▶ [Task objective]: Search the entries for the word "acid" and pull out each line that has it.

▶ [Recorded data]:
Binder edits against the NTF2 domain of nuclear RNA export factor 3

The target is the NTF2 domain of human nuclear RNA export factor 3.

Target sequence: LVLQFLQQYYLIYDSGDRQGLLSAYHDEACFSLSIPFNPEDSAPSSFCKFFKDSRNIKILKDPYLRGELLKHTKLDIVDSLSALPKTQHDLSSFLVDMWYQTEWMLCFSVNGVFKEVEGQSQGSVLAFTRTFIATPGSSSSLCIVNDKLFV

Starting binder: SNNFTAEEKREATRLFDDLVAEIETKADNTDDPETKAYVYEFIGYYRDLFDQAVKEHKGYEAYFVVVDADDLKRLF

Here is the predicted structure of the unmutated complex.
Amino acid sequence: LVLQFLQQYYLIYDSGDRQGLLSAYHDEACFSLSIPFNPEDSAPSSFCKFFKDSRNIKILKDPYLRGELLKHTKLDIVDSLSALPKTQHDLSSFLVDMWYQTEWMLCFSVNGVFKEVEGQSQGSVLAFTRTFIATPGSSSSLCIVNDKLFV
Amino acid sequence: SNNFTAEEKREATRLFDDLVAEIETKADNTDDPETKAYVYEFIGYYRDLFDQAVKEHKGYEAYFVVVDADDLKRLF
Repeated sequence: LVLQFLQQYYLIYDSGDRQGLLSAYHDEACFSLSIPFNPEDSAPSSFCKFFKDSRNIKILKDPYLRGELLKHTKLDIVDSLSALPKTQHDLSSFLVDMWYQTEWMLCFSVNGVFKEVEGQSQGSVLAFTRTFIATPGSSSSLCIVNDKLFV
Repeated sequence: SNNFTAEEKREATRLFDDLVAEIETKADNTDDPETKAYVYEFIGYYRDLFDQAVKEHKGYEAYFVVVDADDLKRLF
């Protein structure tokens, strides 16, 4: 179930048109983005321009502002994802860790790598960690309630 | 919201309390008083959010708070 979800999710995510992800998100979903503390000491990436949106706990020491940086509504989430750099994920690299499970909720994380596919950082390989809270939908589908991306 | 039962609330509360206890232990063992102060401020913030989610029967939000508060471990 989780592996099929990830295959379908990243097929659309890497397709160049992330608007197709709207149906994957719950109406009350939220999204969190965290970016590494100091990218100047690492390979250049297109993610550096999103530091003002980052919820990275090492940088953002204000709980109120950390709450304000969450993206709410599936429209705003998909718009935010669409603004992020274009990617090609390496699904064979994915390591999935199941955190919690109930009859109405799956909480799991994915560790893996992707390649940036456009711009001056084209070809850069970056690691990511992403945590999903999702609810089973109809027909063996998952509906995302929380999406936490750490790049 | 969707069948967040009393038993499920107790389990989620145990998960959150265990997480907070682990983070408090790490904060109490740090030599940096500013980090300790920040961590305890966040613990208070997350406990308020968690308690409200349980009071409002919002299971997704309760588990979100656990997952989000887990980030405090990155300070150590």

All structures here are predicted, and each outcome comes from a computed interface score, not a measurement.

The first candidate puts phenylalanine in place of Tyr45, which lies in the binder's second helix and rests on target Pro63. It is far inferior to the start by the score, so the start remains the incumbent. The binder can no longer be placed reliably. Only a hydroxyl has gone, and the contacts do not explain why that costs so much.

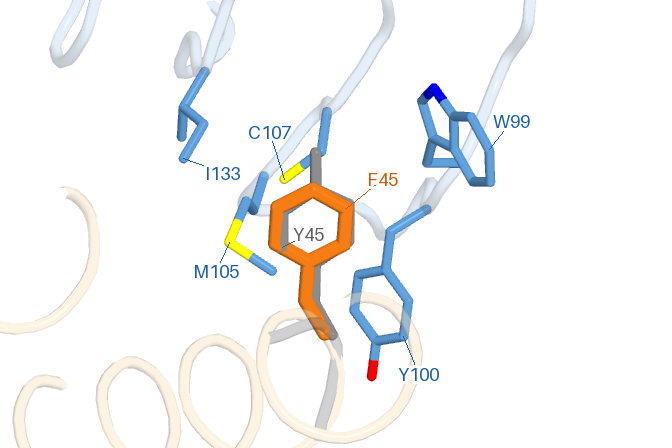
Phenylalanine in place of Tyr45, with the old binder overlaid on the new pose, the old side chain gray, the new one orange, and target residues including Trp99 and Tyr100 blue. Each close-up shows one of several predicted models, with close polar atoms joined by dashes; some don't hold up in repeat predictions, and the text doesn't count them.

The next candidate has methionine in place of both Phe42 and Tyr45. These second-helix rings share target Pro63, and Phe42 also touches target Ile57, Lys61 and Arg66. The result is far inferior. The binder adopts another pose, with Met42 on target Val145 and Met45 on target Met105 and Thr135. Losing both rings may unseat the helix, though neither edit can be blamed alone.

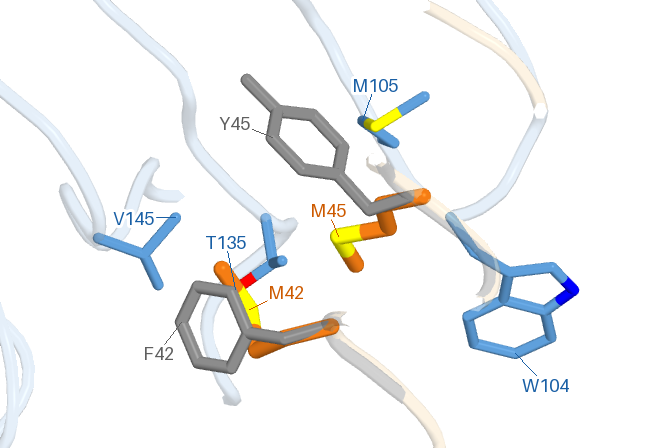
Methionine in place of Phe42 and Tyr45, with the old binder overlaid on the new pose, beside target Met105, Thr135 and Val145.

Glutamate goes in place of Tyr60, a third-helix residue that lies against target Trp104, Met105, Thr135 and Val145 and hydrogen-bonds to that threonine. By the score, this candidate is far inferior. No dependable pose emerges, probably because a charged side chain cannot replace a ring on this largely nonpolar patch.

▶ [Reply to the exercise]:
Amino acid sequence: LVLQFLQQYYLIYDSGDRQGLLSAYHDEACFSLSIPFNPEDSAPSSFCKFFKDSRNIKILKDPYLRGELLKHTKLDIVDSLSALPKTQHDLSSFLVDMWYQTEWMLCFSVNGVFKEVEGQSQGSVLAFTRTFIATPGSSSSLCIVNDKLFV
Amino acid sequence: SNNFTAEEKREATRLFDDLVAEIETKADNTDDPETKAYVYEFIGYYRDLFDQAVKEHKGYEAYFVVVDADDLKRLF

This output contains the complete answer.